When it comes to determining whether building products meet guidelines for chemicals, facility managers can turn to ratings systems such as LEED or the Living Building Challenge to help make their decisions.

Previewing the New LEED

U.S. Green Building Council membership will vote this summer on LEED v4. If the ballot is approved, which is expected — after six public comment periods, and more than 27,000 comments — the new suite of rating systems will be unveiled in November at Greenbuild.

Many changes are forthcoming, perhaps most significantly in the Materials and Resources category of the LEED for New Construction rating system. Three new credits in three topic areas — environmental product declarations, sourcing of raw materials, and material ingredients — ask project teams to select products for which manufacturers have gathered industry-standard environmental data. Using at least 20 products that meet the reporting criteria — the "disclosure" section of the credit — of each of the three credits earns one point per credit.

A second point in each credit can be earned by optimizing the reported environmental criteria. For instance, in the "optimization" part of the sourcing of raw materials credit, project teams earn a point by using products at a rate of at least 25 percent of the total cost of all products that meet a laundry list of "responsible extraction criteria" — made from recycled content, biobased products, or locally manufactured products, to name a few.

The goals for these credits, says Brendan Owens, vice president, LEED technical development, are simple: "Transparency and optimization. The first part of the credit rewards projects that use manufacturers that are transparent. The second part optimizes around the parameters that are disclosed in the first part."

Information and the specific criteria of each new LEED M&R credit can be found at www.usgbc.org/leedv4.

From rating systems to third party certifications to environmental life-cycle assessments (like the Healthy Building Network's Pharos Project), facility managers have several established guidelines and resources to help them wrestle with these difficult product selection questions.
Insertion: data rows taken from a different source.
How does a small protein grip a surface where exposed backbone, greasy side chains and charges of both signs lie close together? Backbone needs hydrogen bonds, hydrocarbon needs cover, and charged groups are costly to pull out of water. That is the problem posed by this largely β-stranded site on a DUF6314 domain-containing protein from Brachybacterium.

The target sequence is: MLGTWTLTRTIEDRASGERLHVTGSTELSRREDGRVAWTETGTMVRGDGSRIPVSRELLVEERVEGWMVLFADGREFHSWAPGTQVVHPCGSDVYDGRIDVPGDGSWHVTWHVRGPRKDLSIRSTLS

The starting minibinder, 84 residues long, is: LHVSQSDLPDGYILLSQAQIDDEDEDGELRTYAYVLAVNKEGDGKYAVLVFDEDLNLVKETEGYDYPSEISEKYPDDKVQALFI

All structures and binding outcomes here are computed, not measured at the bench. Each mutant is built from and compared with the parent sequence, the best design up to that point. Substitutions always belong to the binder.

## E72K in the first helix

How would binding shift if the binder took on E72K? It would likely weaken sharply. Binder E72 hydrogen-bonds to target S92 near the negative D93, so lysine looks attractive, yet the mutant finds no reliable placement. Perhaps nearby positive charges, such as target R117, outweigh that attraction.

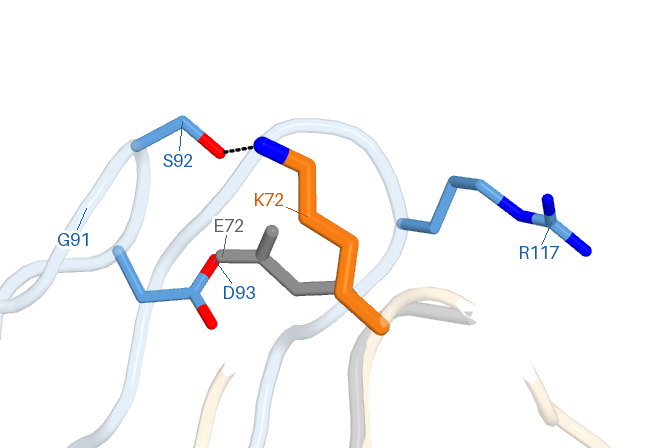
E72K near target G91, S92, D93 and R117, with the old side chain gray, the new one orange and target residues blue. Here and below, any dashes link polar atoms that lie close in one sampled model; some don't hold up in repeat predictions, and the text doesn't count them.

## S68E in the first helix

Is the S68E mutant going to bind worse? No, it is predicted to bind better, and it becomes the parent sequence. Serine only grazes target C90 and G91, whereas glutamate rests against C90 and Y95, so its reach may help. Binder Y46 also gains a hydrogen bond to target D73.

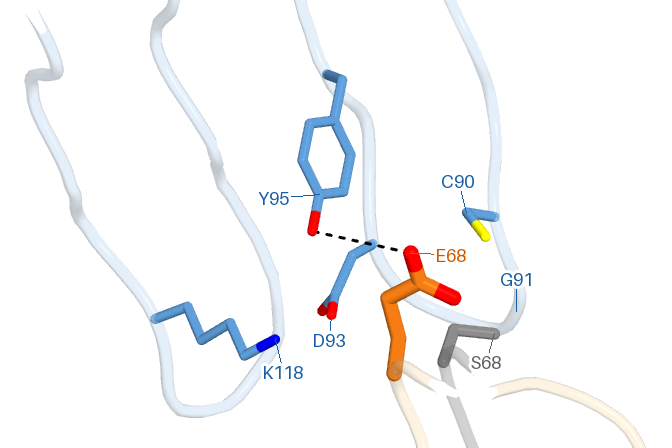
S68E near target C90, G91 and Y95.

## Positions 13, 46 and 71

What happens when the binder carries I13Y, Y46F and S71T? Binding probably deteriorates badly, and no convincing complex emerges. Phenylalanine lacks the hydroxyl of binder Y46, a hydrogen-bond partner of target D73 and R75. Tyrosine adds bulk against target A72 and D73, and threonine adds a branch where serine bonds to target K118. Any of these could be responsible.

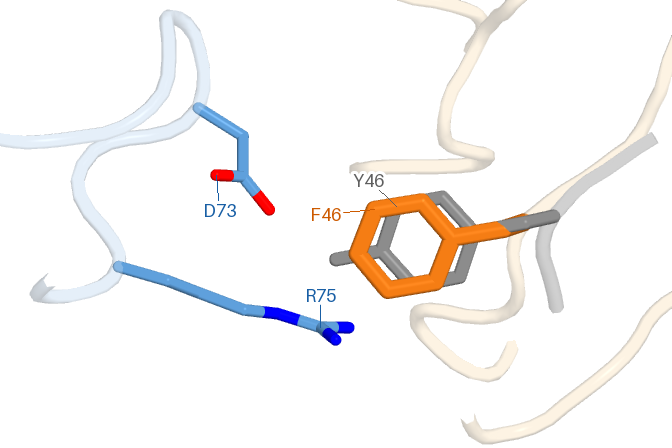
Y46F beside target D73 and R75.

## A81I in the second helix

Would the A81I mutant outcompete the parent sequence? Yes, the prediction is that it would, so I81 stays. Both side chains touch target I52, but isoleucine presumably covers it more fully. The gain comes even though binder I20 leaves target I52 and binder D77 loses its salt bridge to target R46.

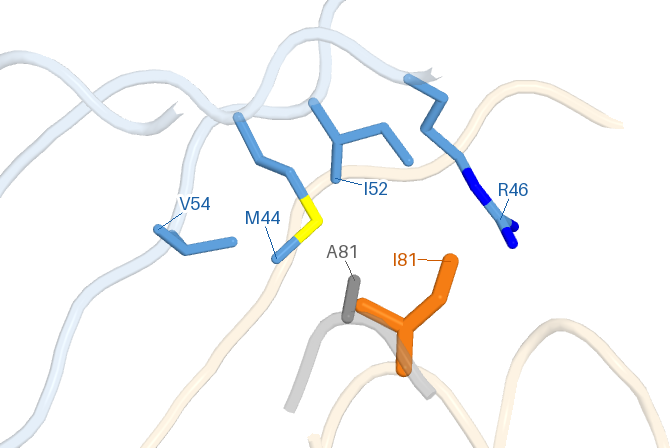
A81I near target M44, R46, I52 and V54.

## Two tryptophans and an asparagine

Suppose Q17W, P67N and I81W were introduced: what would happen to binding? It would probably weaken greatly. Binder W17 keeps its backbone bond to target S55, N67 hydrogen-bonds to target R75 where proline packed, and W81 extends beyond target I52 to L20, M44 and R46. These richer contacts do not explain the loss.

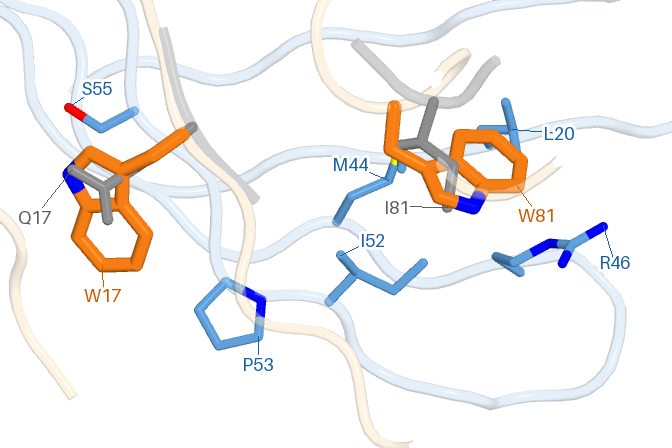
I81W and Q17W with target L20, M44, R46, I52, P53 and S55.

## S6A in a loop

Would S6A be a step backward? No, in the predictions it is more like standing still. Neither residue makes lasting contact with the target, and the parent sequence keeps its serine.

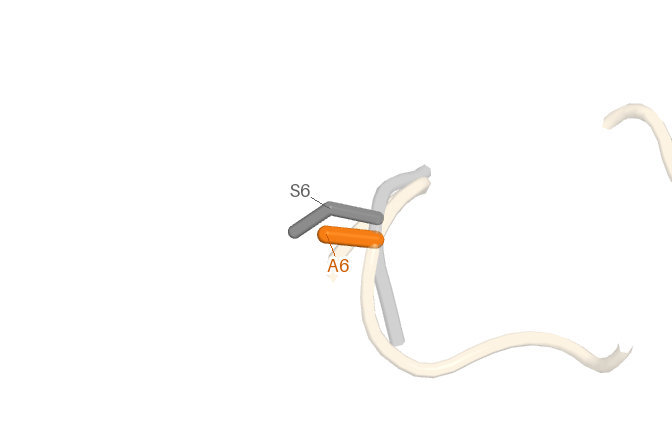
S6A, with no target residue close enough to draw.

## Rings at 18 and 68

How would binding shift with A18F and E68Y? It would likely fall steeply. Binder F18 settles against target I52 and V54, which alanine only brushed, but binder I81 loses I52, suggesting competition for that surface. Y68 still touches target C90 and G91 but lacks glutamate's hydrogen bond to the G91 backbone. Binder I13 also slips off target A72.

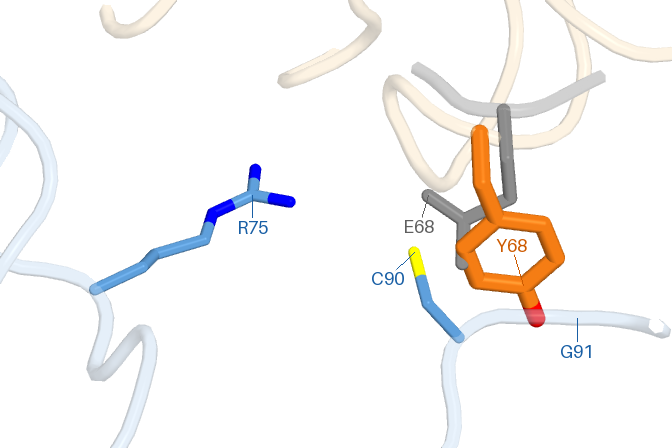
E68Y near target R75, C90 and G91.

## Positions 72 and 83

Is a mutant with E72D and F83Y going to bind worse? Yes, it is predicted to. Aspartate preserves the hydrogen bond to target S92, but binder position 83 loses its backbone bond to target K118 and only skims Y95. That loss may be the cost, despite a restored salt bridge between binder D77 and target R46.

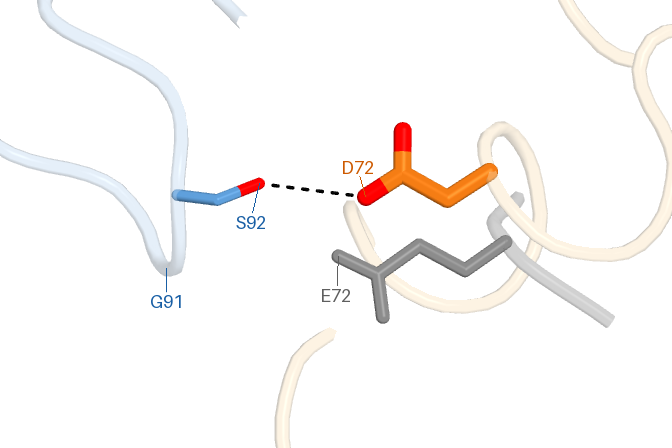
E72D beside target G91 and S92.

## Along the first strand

In the past, gathering meaningful and trustworthy data about products may have been difficult. These days, however, the manufacturer community is beginning to understand the value of transparency — and is more willing than ever to provide data on their products in standardized form.

Part of this shift is due to the major changes to the LEED rating system due out this fall, as well as the increasing rigor of rating systems, including the emergence of the Living Building Challenge.

Especially in regards to the new LEED v4, there's been no shortage of controversy. The new LEED was supposed to be published last year, but last summer, USGBC announced it was delaying the release by a year to give the industry more time to acquaint itself with the changes. Some of the biggest changes — and the subject of the most vocal criticism — were in the Materials and Resources section.

Baer explains: "What happened was the confluence of too much change, too quickly." Manufacturers were saying they didn't have the data available and users were saying, "We can't get that information, how will we ever get that point? It was totally a chicken and egg thing."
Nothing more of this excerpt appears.